By way of contrast, the defendant expert had volunteered a split of one third claimant/two thirds defendant work. She was found to be balanced and helpful (para 310).

Much has been made of this instruction issue. Here is my take on it. I believe the Judge raised the point out of incredulity at outrageous aspects of the report. In other words, he was perturbed by the lopsided report which effectively backed the claim and the claimant at every turn. It was not balanced.

The Judge itemised a series of dreadful failings by the claimant care expert at paragraph 302.

She proposed the purchase of a £1,100 riser recliner chair despite the absence of a shred of evidence that the claimant had any back problems.

Absurd and ridiculous expenditure was recommended for a double bed, a £10,000 whirlpool bath and a wash/dry toilet for £4,165. Were these items necessary and beneficial? A wish list is not to be supported. It was dim to recommend items that people would have anyway e.g. a dishwasher, car breakdown cover or a microwave. Where were her range of views? Was another view tenable? Credibility goes out of the window when absurdities are advanced.

Early evidence rendered large elements of the care claim hopeless. She had at least a week to recalculate her figures but didn’t. Every expert of whatever discipline should be alert to events as they develop and ought to update figures if necessary.

To answer my opening question, my view shared by an eminent High Court Judge, an expert with a substantial track record of acting for one side who fully discharges their primary duty to help the court has clean hands .Provided they satisfy their duties under CPR 35, PD 35 and the 2014 Civil Justice Guidance on the instruction of experts they have done all that is expected of them.

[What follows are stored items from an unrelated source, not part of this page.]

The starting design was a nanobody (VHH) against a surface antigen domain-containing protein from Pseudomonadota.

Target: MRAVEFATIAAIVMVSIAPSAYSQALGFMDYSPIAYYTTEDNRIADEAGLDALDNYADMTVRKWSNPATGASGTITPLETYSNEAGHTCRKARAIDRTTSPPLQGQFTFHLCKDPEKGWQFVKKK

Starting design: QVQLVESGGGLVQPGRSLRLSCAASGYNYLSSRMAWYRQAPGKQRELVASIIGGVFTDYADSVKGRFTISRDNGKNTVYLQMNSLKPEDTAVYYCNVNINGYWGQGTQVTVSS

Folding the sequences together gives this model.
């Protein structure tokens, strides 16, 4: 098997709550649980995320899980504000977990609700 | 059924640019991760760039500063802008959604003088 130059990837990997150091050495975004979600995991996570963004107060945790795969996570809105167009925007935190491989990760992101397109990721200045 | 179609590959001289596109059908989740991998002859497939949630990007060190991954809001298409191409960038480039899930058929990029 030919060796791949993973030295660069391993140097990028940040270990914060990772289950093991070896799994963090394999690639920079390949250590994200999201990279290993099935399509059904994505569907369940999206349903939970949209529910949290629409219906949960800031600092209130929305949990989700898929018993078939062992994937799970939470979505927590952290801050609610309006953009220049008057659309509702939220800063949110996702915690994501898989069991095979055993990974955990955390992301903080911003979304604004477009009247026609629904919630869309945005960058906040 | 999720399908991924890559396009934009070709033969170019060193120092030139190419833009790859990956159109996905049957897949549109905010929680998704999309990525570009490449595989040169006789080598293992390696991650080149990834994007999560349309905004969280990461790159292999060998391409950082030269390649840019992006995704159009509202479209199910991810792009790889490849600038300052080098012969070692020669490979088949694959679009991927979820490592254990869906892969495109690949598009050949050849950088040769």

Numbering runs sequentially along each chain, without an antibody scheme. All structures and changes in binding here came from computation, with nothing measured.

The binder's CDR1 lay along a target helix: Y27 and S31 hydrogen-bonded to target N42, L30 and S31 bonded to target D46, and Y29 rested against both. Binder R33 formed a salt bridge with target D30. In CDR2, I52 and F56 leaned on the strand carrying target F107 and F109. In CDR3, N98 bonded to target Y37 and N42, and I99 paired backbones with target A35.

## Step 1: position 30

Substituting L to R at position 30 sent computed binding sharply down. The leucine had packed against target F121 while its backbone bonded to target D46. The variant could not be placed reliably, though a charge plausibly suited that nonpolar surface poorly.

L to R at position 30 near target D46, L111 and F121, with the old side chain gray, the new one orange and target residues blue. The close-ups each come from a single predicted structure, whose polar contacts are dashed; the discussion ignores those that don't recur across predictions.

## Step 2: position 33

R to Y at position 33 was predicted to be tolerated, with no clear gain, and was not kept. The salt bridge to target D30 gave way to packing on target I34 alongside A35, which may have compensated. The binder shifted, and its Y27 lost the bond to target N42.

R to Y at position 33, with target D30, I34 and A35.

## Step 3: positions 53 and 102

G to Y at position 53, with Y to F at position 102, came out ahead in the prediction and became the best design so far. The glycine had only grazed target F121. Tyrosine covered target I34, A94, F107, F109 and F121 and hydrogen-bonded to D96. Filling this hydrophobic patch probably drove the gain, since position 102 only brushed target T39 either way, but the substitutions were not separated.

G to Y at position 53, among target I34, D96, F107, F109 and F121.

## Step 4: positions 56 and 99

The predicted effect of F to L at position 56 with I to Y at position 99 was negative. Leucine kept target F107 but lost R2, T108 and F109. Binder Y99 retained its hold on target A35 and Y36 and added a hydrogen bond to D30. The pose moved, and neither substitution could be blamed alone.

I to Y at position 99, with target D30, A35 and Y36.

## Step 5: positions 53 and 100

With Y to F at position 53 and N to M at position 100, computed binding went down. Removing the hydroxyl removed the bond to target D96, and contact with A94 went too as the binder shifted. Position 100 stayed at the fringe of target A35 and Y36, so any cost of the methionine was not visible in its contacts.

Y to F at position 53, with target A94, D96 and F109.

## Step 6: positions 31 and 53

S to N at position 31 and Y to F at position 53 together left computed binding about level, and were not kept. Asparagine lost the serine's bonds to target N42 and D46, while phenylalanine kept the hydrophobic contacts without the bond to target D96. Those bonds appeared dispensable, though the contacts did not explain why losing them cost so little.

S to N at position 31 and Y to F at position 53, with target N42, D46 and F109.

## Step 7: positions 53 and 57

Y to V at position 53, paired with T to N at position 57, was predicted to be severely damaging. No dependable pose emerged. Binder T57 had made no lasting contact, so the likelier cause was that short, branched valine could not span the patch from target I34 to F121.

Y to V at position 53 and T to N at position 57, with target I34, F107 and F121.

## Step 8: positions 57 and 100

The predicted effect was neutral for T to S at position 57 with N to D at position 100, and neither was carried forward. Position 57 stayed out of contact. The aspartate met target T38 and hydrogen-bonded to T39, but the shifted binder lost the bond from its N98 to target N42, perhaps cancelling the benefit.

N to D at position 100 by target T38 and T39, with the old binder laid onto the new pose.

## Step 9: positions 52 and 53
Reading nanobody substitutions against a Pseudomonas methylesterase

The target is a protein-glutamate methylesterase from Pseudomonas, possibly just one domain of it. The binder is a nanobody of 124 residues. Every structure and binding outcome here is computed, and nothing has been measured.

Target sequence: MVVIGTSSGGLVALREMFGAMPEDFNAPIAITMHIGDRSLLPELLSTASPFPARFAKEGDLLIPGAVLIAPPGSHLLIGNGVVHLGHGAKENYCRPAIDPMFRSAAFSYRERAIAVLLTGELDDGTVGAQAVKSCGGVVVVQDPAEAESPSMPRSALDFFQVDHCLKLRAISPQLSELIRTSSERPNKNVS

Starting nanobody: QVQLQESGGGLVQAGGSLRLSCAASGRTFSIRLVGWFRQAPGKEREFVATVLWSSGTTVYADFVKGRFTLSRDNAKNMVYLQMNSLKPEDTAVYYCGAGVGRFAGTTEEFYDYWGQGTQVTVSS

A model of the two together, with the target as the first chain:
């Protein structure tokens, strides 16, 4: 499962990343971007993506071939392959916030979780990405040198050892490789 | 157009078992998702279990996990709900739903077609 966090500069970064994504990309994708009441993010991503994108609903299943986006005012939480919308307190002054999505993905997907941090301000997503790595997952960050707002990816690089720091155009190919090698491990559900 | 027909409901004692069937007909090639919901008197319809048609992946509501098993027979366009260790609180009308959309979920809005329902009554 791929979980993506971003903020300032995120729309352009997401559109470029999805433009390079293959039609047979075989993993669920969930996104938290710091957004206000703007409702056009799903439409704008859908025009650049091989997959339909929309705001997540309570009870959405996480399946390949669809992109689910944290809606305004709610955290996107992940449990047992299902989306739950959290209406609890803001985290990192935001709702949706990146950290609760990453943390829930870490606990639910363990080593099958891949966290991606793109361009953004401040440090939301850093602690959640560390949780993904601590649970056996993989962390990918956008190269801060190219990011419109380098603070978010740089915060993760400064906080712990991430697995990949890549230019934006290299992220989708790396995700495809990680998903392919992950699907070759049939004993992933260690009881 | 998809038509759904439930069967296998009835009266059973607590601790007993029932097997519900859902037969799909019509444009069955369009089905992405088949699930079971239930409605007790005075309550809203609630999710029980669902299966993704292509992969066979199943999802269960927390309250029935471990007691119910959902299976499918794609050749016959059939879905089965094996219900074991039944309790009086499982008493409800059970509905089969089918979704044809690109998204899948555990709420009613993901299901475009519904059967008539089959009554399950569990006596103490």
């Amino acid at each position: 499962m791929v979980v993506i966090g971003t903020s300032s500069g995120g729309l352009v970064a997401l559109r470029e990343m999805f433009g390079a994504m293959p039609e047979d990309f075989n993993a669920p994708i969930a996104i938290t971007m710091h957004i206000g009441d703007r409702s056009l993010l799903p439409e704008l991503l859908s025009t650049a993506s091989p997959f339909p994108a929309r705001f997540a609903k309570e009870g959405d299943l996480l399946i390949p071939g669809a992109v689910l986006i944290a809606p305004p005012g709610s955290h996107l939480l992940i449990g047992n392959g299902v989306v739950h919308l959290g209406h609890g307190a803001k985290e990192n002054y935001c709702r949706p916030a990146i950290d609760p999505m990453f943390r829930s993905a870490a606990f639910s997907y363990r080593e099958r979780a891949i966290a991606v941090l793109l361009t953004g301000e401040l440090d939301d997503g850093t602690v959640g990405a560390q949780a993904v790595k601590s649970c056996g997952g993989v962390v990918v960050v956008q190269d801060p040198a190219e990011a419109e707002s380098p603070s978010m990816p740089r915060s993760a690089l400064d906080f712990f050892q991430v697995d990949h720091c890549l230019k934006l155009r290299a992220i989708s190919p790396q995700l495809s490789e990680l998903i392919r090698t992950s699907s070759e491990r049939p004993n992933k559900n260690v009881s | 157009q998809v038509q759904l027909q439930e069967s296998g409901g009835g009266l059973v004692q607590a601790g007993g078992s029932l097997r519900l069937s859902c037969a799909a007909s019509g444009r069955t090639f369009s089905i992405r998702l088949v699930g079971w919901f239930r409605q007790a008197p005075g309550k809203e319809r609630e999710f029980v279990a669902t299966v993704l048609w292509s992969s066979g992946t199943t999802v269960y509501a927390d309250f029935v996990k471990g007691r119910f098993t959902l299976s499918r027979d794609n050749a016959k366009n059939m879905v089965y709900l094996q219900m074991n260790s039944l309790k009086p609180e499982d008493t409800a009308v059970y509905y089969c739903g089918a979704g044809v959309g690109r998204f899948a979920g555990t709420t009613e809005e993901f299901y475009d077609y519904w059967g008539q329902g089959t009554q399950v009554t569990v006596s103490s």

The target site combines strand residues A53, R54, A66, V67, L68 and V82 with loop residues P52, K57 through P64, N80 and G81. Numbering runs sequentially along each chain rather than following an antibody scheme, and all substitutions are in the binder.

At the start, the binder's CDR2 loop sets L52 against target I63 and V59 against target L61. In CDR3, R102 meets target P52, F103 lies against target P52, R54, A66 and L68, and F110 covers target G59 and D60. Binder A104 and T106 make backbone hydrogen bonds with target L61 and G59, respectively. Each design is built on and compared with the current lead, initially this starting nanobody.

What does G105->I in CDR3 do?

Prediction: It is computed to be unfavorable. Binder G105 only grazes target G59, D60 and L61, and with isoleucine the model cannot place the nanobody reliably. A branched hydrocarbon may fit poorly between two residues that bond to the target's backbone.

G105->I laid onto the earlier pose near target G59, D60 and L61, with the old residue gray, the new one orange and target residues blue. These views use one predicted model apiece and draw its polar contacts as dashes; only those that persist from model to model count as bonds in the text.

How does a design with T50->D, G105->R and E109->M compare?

Those with any litigation experience will know that once you find someone you can trust you stick with them. There are for example barristers (and indeed Chambers) that act primarily for one camp, claimant or defendant.

Let us not forget that the expert is the recipient of instructions. True it is that they are not obliged to take on a matter. They might already be inundated and incapable of coping with a new case. However, if they receive a steady flow of work from one side why ever should they sensibly be expected to repudiate it?

An expert who has been instructed 100 times in succession by one side is above criticism if each one of their reports has been balanced and objective.